3.17.2014

Guidebook to Murder

Guidebook to MurderGuidebook to Murder by Lynn Cahoon


Quaint, pretty South Cove, California, is home to Jill Gardner, a former lawyer who has found her bliss in running a bookstore-café, Coffee, Books, and More. When she was a newcomer in town, octogenarian Miss Emily was her first friend, offering iced tea and a sympathetic ear. Now the town is threatening to knock down Miss Emily's ramshackle house to build sleek condos. Jill goes to see her friend and to mow her lawn, only to find the old woman dead in her bed, with a teacup and a Regency romance on the nightstand. Only faint marks on her neck hint that she didn't die of natural causes.

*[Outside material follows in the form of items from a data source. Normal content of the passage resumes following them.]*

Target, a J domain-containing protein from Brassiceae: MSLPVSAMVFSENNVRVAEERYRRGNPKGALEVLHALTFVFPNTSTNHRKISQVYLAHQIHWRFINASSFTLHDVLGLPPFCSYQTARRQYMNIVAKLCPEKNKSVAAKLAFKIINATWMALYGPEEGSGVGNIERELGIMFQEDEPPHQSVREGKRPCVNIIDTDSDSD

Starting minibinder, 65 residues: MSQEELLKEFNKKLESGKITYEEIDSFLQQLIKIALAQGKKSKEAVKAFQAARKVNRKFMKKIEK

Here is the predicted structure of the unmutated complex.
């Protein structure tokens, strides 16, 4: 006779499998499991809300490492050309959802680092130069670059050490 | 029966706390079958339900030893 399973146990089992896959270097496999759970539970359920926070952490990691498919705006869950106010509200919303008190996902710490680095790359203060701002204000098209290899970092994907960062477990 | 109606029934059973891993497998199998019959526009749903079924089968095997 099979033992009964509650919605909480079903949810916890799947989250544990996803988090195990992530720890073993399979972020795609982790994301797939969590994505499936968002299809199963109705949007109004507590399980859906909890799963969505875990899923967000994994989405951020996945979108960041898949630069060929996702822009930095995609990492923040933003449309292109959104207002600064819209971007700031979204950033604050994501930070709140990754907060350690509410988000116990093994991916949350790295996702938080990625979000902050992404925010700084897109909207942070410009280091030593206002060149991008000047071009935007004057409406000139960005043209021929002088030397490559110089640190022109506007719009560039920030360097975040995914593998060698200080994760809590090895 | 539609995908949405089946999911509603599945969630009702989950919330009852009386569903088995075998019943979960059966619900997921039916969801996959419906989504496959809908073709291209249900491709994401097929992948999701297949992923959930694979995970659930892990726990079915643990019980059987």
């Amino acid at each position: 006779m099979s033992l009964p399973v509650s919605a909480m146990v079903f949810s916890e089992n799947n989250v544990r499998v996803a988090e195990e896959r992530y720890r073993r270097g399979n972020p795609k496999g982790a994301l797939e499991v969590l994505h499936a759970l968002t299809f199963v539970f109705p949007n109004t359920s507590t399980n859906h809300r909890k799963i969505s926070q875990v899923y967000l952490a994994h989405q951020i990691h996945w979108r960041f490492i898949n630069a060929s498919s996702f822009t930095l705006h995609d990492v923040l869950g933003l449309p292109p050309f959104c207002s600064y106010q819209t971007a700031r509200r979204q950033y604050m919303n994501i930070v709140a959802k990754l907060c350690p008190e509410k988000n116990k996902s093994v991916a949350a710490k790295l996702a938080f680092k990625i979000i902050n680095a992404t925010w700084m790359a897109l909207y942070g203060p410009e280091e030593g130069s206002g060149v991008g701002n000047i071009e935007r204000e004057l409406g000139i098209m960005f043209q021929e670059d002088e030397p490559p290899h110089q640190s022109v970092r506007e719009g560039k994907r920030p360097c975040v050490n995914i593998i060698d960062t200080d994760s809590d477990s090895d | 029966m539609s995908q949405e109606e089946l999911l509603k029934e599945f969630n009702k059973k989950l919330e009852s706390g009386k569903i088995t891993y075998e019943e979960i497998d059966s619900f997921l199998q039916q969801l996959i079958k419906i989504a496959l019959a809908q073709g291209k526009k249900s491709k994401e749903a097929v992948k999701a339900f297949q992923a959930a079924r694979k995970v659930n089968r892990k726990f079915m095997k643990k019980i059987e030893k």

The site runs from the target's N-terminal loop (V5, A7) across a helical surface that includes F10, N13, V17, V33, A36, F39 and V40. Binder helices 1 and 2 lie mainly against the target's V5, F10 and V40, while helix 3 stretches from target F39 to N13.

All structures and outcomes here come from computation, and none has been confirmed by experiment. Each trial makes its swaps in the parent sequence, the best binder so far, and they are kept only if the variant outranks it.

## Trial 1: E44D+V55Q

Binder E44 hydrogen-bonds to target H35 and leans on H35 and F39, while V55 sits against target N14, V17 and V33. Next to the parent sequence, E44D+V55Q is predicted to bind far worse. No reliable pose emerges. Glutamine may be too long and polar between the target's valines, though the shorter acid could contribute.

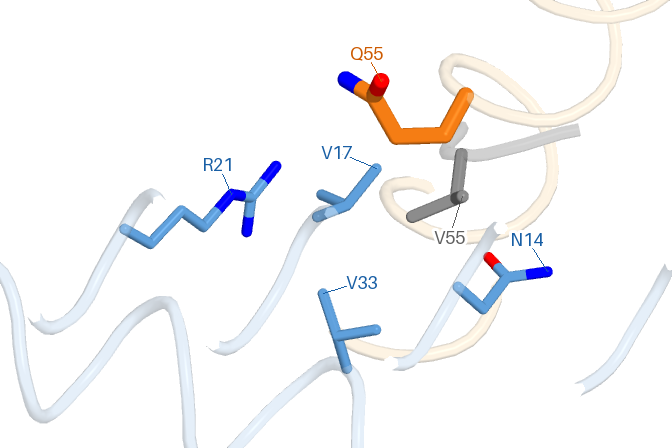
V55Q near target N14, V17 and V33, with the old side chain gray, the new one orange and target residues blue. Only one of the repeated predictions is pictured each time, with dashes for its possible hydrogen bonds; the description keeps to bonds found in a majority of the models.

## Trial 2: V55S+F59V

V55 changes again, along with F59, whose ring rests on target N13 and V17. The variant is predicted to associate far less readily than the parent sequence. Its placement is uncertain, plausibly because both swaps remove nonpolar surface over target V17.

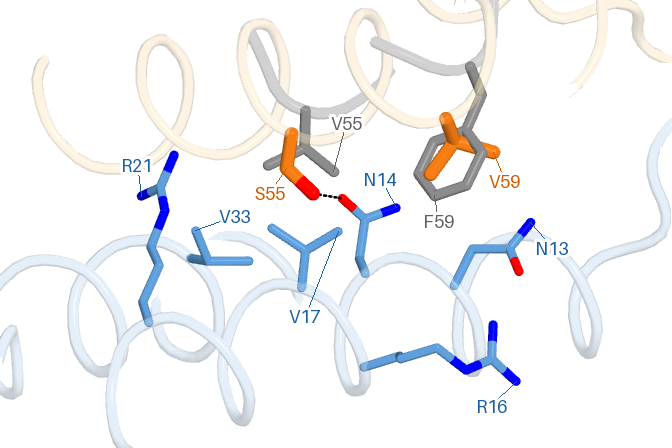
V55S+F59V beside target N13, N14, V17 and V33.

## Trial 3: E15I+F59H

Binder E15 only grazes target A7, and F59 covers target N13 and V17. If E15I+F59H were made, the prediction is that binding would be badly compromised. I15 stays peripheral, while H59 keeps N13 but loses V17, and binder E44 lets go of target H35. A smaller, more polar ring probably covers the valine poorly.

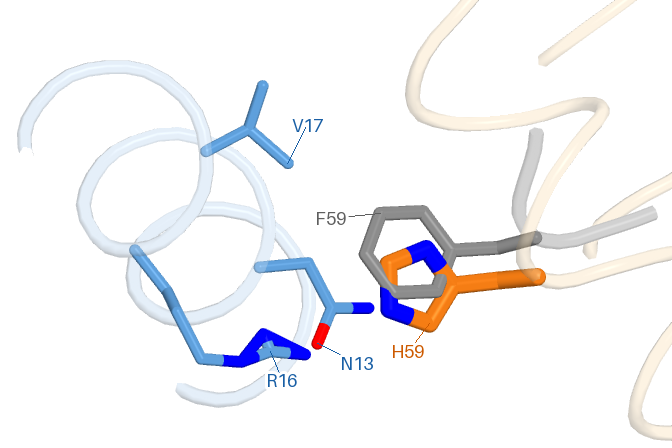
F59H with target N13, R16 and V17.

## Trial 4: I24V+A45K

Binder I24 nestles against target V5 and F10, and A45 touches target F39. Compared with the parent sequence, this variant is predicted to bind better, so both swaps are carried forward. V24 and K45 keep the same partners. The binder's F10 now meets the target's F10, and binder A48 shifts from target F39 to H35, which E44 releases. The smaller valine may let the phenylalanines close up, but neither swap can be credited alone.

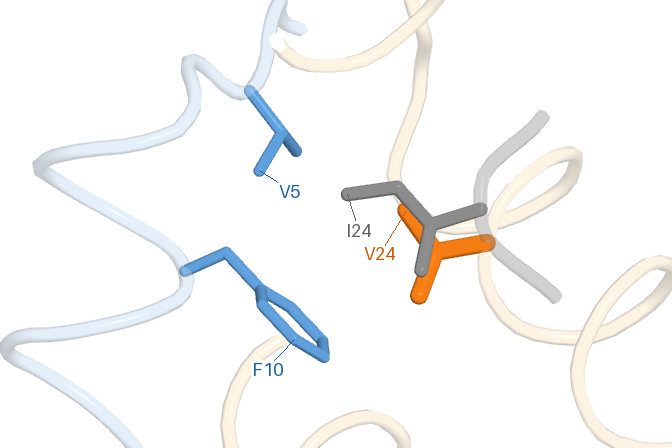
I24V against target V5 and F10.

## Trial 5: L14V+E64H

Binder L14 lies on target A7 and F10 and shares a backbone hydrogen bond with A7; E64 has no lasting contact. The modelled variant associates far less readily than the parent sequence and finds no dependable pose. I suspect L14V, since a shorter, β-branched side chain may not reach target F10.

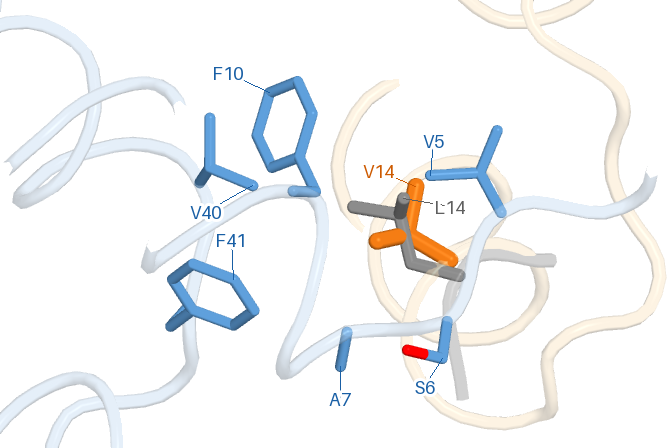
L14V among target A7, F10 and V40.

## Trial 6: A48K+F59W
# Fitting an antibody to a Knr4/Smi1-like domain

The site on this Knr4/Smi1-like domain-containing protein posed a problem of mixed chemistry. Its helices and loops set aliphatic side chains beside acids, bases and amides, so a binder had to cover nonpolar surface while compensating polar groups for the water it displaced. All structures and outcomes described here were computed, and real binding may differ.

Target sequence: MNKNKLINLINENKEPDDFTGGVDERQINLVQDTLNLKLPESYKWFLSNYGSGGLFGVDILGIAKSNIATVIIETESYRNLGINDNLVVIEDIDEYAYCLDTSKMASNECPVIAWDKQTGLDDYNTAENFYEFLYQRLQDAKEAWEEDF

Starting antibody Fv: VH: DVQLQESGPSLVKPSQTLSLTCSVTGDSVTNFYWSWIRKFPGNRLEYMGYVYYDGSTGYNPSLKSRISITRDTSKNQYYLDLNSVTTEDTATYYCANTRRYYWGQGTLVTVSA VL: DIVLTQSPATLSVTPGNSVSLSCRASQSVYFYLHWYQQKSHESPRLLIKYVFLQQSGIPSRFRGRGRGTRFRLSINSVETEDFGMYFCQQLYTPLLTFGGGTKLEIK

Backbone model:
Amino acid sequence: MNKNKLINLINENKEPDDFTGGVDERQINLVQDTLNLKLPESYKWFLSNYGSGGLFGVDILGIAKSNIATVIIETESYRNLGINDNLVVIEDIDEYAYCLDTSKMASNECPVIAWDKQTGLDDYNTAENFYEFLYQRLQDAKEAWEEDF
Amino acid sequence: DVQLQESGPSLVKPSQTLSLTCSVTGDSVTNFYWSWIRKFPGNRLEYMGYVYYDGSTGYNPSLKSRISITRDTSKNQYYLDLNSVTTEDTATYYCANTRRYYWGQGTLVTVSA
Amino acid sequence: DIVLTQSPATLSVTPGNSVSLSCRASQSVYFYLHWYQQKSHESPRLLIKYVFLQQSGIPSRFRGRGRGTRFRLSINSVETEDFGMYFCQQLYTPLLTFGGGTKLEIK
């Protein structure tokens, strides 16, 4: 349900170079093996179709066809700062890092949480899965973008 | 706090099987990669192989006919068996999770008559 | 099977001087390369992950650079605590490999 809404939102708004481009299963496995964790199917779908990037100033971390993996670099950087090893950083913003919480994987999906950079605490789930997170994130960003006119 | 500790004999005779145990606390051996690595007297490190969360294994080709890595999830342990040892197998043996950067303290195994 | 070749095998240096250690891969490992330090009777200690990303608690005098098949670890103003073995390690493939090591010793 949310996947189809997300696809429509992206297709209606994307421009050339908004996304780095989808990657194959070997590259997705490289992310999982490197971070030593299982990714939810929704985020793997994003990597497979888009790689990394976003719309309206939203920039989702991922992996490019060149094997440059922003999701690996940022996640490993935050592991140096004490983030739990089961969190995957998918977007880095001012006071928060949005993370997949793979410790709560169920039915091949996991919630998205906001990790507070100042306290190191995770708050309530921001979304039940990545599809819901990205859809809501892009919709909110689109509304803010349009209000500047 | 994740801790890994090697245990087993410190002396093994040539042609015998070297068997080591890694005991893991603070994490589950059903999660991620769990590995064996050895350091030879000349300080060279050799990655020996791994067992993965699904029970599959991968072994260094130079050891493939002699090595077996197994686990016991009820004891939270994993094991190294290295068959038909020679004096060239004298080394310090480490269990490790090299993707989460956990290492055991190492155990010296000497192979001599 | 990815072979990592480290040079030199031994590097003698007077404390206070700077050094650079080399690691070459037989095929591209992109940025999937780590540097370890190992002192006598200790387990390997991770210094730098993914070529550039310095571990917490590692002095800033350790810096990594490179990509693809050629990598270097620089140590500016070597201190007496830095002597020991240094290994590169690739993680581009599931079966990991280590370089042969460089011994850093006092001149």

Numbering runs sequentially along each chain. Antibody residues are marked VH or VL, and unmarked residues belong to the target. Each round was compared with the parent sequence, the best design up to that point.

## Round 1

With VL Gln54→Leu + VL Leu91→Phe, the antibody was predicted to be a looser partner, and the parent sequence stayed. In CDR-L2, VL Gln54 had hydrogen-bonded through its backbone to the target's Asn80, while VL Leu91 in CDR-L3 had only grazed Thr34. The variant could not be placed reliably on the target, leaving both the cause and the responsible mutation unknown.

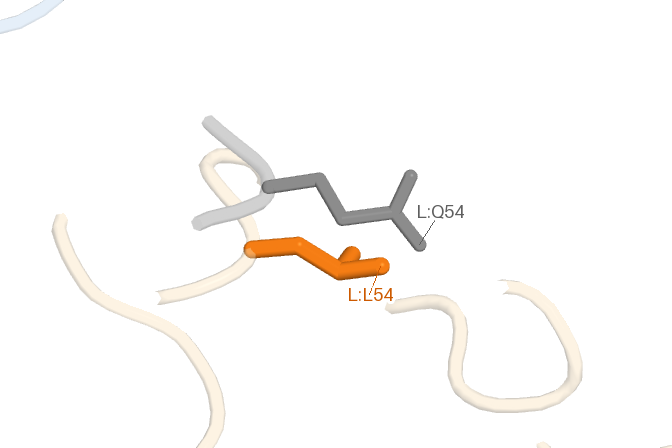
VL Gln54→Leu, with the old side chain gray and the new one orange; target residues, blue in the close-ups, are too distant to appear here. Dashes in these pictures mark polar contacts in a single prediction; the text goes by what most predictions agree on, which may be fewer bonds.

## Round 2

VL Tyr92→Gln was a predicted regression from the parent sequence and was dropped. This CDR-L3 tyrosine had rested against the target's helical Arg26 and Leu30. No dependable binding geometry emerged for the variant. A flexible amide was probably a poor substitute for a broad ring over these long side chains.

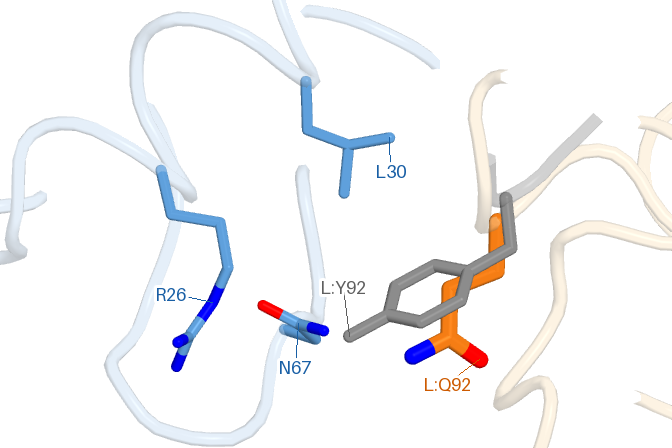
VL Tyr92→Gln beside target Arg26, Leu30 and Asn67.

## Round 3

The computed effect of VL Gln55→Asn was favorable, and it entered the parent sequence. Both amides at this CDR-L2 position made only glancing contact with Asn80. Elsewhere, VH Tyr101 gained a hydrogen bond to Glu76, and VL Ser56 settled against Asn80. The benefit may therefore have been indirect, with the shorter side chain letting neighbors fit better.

As the plot unfolds, many characters present themselves as possible suspects, including disgruntled distant relatives and a would-be land developer whose trophy wife's dog bites Jill in her own café. Miss Emily and her property prove to have had secrets that could have inspired homicide. Add the sudden disappearance of Jill's friend Amy, whose presence on the job at Town Hall could have obstructed some of the less savory plans for the old house, and you have a storyline that keeps you reading, wondering, and hoping.

Often, the first of a proposed cozy series is stuffed with backstory and explication. I found myself wishing for more early detail about Miss Emily than her protective outburst against a teen who mowed down her fairy ring, and some details about the town itself from the book that one of the suspects purchases from Jill. Perhaps the author will be more generous about the town and its residents as the series progresses.

Three stars: I guessed the perp too soon, I disliked the thankfully-brief appearance of a faux gypsy, and lack of backstory. Kudos, however, for the Oxford comma in the name of Jill's café!

I received a free galley of this book from NetGalley. This is a fair reivew.